(Data to use begins)

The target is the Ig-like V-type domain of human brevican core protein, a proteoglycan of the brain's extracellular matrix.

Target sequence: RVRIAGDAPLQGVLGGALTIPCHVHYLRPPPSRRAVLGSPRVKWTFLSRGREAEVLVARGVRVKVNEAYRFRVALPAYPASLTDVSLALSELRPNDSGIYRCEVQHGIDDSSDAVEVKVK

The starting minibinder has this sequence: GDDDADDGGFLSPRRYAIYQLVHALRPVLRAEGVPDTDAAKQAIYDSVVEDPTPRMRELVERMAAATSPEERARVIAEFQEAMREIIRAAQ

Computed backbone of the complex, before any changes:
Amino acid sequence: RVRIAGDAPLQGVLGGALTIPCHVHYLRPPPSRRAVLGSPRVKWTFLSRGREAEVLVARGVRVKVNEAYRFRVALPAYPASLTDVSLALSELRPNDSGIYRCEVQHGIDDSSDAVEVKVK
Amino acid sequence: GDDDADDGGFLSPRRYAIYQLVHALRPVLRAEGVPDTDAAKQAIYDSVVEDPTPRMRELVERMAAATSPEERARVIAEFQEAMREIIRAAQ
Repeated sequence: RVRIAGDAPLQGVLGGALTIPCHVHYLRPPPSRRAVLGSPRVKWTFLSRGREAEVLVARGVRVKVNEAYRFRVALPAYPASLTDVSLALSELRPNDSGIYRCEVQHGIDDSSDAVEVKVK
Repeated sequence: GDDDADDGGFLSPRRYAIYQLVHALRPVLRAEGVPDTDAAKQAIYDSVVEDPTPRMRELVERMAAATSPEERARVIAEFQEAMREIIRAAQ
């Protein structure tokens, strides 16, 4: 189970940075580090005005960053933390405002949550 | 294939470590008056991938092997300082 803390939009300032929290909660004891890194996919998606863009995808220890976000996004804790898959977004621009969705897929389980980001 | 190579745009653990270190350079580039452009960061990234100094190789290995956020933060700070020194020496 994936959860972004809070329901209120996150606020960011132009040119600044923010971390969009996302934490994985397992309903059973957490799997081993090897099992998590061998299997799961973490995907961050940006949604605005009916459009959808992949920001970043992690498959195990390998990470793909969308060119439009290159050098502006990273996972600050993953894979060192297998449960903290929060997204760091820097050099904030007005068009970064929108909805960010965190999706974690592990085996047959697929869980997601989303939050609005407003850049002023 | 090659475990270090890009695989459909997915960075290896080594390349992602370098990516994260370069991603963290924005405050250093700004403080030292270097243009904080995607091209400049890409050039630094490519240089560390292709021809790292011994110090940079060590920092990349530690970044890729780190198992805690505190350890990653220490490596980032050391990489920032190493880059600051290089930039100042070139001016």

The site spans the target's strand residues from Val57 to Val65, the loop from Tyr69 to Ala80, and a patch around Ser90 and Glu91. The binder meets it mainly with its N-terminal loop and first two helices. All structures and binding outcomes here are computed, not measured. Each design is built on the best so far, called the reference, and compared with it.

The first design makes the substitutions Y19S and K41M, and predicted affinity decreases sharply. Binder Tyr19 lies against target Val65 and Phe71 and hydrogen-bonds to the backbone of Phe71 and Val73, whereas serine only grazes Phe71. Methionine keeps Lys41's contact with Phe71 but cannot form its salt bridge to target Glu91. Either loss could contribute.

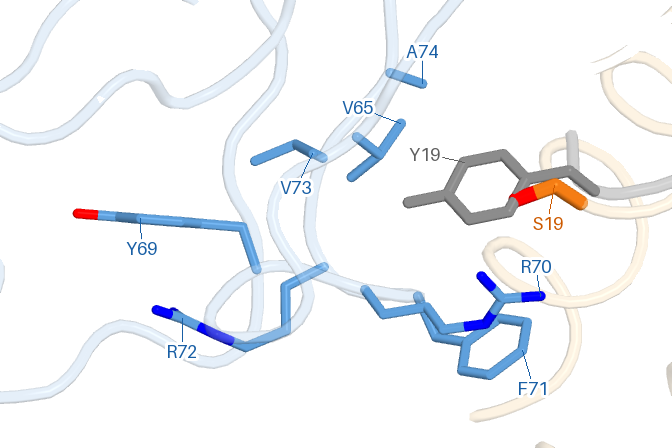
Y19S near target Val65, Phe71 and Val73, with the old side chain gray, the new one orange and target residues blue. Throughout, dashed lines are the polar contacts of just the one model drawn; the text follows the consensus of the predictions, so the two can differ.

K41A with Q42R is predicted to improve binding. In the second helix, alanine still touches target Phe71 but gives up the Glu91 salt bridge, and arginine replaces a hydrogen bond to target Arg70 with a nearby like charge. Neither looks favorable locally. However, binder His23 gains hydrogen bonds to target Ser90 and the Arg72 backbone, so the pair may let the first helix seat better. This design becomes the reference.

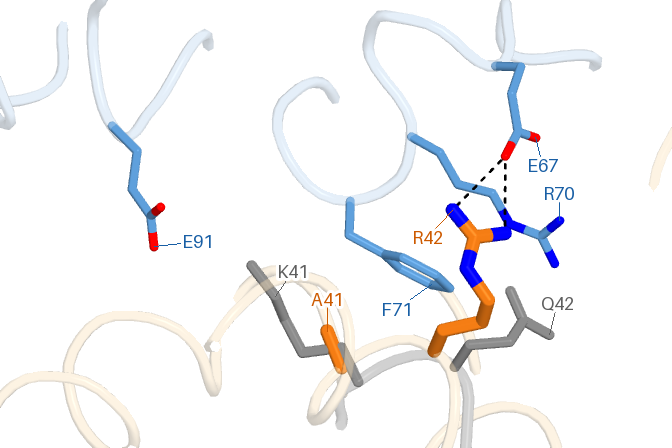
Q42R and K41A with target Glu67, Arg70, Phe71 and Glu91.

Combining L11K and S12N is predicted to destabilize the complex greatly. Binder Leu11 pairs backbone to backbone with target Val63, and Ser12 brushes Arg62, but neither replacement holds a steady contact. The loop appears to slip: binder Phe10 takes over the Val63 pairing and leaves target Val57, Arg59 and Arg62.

(Data to use ends)

## [Activity]
In the entries above, find every line with the word "acid" and list it.

## [Task response]
Amino acid sequence: RVRIAGDAPLQGVLGGALTIPCHVHYLRPPPSRRAVLGSPRVKWTFLSRGREAEVLVARGVRVKVNEAYRFRVALPAYPASLTDVSLALSELRPNDSGIYRCEVQHGIDDSSDAVEVKVK
Amino acid sequence: GDDDADDGGFLSPRRYAIYQLVHALRPVLRAEGVPDTDAAKQAIYDSVVEDPTPRMRELVERMAAATSPEERARVIAEFQEAMREIIRAAQ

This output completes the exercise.